У нее все хорошо: так мне сказала одна сердобольная медсестра, которая следила за новостями последних две-три недели. Эвелине, по ее словам, повезло родиться в рубашке, потому что она «отделалась» только открытым переломом ключицы и простреленным в двух местах плечом.

Мне досталось больше, но я тоже жив и все мои органы на месте, с той только разницей, что мой восстановительный период займет куда больше времени.

Так что, если выражаться по-черному, мы с ней оба хреновы счастливчики, хоть на лице Розанова, который смотрит на меня, стоя у окна, нет ни капли радости по этому поводу.

— Руслан, да? — Он не ждет мой ответ, и ему это не нужно. Просто вежливость, которую он вынужденно цедит, превозмогая себя. И так понятно, что пока я тут пытался выкарабкаться из могилы, в которую чуть сам же добровольно не слег, обо мне навели все справки. Куда больше тех, что рассказала мать Эвелины. — По тебе хорошие прогнозы.

Просто киваю, прекрасно зная, что он нарочно выбрал самую бесцветную фразу, лишь бы не заставлять себя говорить что-то не безразличное. Уверен, даже сейчас, когда жизни его единственной дочери ничего не угрожает, Розанов мысленно снова и снова разрывает меня на куски или собственной рукой заносит топор над моей склоненной над плахой шеей.

— Как дела у Эвелины? — спрашиваю я, буквально наперерез его следующей фразе.

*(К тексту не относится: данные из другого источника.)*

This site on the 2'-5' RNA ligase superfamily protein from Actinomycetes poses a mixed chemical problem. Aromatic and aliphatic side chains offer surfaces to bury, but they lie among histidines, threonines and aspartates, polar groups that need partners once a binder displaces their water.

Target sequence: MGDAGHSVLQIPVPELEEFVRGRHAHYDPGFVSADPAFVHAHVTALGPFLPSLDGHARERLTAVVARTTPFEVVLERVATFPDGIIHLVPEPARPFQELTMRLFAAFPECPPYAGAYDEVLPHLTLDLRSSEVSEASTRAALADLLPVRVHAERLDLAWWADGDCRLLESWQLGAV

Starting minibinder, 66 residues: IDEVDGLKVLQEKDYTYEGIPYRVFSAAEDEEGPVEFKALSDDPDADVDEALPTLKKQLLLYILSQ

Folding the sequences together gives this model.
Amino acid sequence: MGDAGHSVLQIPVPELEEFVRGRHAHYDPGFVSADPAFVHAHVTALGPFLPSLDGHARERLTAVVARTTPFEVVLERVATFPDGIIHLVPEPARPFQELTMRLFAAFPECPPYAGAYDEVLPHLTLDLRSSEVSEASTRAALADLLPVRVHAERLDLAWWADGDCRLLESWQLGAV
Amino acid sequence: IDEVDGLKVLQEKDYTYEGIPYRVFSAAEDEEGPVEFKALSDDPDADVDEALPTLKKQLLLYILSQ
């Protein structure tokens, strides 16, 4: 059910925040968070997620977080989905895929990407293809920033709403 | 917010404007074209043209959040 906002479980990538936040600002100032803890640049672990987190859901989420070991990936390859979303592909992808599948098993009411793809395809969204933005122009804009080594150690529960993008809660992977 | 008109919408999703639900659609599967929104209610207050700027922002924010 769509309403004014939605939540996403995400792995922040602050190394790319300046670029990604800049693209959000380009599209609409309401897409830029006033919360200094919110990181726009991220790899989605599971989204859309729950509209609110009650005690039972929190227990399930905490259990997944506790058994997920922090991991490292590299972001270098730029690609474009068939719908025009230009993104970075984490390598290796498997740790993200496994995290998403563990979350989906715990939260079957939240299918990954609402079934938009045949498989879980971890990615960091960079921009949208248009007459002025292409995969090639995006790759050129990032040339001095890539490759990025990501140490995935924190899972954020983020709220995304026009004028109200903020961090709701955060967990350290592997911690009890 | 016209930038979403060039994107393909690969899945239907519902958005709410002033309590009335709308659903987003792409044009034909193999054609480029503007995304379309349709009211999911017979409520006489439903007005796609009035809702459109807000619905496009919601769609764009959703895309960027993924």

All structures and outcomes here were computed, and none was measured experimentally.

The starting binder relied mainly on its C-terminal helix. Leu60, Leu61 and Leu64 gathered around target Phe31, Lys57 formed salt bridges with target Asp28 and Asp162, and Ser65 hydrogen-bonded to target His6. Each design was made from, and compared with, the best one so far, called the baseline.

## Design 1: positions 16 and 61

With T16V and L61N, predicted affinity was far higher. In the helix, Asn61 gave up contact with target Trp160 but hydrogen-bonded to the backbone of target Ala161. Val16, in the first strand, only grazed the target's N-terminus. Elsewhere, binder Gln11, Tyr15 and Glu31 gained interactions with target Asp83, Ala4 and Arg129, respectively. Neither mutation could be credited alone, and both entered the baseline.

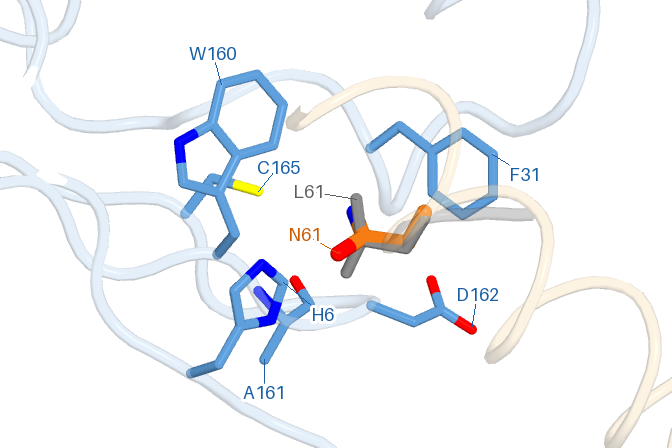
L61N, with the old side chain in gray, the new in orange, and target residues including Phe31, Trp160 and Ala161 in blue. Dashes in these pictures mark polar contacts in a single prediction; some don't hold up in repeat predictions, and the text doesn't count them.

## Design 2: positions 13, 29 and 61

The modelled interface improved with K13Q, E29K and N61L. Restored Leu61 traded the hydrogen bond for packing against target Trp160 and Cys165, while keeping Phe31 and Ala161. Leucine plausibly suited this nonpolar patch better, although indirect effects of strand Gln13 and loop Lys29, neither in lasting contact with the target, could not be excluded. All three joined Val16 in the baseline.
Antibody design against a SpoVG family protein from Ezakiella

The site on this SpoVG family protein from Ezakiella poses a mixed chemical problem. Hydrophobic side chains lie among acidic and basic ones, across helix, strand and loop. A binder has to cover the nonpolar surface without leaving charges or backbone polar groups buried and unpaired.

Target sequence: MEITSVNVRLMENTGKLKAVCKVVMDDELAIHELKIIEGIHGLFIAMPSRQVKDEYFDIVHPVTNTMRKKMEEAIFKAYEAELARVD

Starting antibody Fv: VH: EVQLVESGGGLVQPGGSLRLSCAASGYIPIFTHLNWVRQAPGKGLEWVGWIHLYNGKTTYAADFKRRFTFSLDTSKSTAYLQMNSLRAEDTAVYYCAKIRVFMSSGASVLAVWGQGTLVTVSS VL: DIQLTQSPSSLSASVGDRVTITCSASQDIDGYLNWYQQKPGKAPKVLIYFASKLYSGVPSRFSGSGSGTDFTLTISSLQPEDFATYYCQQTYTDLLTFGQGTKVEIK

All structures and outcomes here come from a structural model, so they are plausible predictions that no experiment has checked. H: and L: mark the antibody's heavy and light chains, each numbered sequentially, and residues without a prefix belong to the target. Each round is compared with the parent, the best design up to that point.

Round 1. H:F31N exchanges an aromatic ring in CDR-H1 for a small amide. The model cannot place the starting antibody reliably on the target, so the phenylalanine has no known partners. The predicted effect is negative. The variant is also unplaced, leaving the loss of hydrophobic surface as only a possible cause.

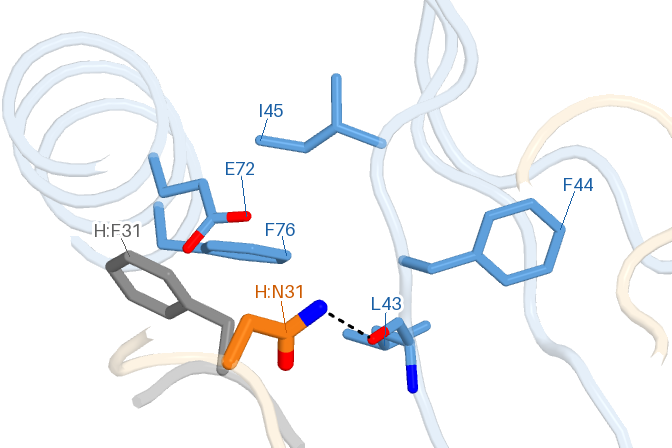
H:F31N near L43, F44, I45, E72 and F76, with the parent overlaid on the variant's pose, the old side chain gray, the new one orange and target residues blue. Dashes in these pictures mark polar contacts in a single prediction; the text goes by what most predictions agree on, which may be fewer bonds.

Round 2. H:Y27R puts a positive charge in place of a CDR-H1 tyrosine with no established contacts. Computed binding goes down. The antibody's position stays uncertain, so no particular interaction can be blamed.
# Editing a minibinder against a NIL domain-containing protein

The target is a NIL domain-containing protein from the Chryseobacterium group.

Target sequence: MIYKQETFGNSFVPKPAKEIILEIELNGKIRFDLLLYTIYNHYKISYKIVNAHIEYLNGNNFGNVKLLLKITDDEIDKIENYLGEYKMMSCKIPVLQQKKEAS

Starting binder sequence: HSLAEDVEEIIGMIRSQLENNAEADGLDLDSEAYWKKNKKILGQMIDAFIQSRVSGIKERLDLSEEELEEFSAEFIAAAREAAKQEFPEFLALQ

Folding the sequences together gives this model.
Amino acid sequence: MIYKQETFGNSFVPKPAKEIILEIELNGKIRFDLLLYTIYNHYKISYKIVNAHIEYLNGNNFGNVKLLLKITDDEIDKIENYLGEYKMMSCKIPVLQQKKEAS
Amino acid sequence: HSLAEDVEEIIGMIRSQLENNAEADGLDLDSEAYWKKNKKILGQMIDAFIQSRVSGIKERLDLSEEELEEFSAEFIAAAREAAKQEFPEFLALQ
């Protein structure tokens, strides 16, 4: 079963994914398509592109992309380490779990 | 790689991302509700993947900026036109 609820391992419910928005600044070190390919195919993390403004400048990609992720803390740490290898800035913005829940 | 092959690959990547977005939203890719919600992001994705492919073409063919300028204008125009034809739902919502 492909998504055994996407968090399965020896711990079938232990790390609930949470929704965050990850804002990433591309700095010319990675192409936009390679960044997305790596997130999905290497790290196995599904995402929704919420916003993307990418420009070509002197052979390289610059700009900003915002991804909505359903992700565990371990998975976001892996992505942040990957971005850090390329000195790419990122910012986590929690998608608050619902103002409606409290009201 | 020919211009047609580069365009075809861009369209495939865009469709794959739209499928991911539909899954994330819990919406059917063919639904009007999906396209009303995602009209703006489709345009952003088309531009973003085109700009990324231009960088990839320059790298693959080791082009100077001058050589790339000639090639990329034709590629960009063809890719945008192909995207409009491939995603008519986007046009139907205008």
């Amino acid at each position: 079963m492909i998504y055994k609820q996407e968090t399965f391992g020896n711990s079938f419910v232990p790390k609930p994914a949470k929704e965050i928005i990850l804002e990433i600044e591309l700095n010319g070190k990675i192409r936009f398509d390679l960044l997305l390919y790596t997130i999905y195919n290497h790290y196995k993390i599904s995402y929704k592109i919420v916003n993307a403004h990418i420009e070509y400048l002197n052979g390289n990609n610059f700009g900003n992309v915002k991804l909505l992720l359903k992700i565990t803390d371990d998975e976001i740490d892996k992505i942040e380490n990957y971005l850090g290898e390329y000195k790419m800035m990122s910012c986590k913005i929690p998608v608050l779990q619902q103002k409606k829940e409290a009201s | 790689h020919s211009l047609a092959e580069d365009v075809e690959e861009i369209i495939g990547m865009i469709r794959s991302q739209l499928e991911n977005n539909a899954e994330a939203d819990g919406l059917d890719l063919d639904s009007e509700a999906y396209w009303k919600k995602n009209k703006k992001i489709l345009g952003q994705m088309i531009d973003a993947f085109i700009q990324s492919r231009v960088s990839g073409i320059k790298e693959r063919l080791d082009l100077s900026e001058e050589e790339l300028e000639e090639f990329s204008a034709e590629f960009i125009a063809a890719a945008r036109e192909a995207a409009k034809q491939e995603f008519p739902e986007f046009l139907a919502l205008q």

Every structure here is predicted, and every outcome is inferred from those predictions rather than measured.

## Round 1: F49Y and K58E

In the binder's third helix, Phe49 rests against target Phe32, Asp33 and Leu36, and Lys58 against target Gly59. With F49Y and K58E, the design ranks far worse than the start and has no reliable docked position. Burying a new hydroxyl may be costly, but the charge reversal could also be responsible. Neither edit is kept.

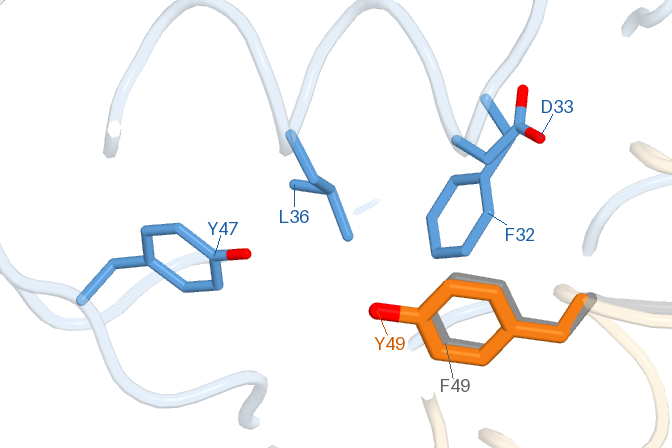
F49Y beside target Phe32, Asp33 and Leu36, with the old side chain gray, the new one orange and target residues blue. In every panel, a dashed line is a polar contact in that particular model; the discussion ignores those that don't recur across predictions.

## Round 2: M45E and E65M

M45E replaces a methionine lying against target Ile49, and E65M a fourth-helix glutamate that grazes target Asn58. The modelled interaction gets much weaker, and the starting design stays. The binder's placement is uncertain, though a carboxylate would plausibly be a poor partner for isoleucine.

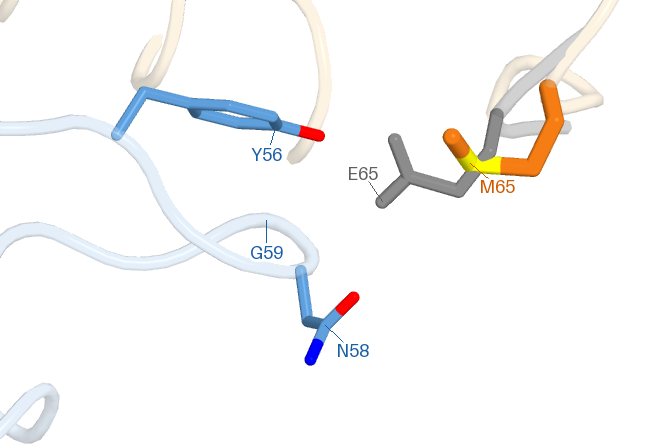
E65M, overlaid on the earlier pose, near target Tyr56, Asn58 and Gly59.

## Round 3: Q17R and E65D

Жесткий взгляд в мою сторону, недвусмысленная попытка дать понять, что он вообще бы предпочел видеть пластырь на моем рту, чем втягиваться в противный диалог. Но мне тоже плевать. После того, что по моей вине случилось с его дочерью, этот человек никогда не будет меня ни терпеть, ни уважать. Настолько очевидная истина, что не нужно и пытаться исправить положение. Я примерно знаю, что он скажет и зачем вообще пришел, но я узнаю, что с Кошкой, даже если придется выдернуть себя из плена капельниц и трубок, чтобы вытрясти из него всю правду.

Пусть я самоуверенная скотина.

Пусть я огромный наглый совершенно охуевший кусок говна.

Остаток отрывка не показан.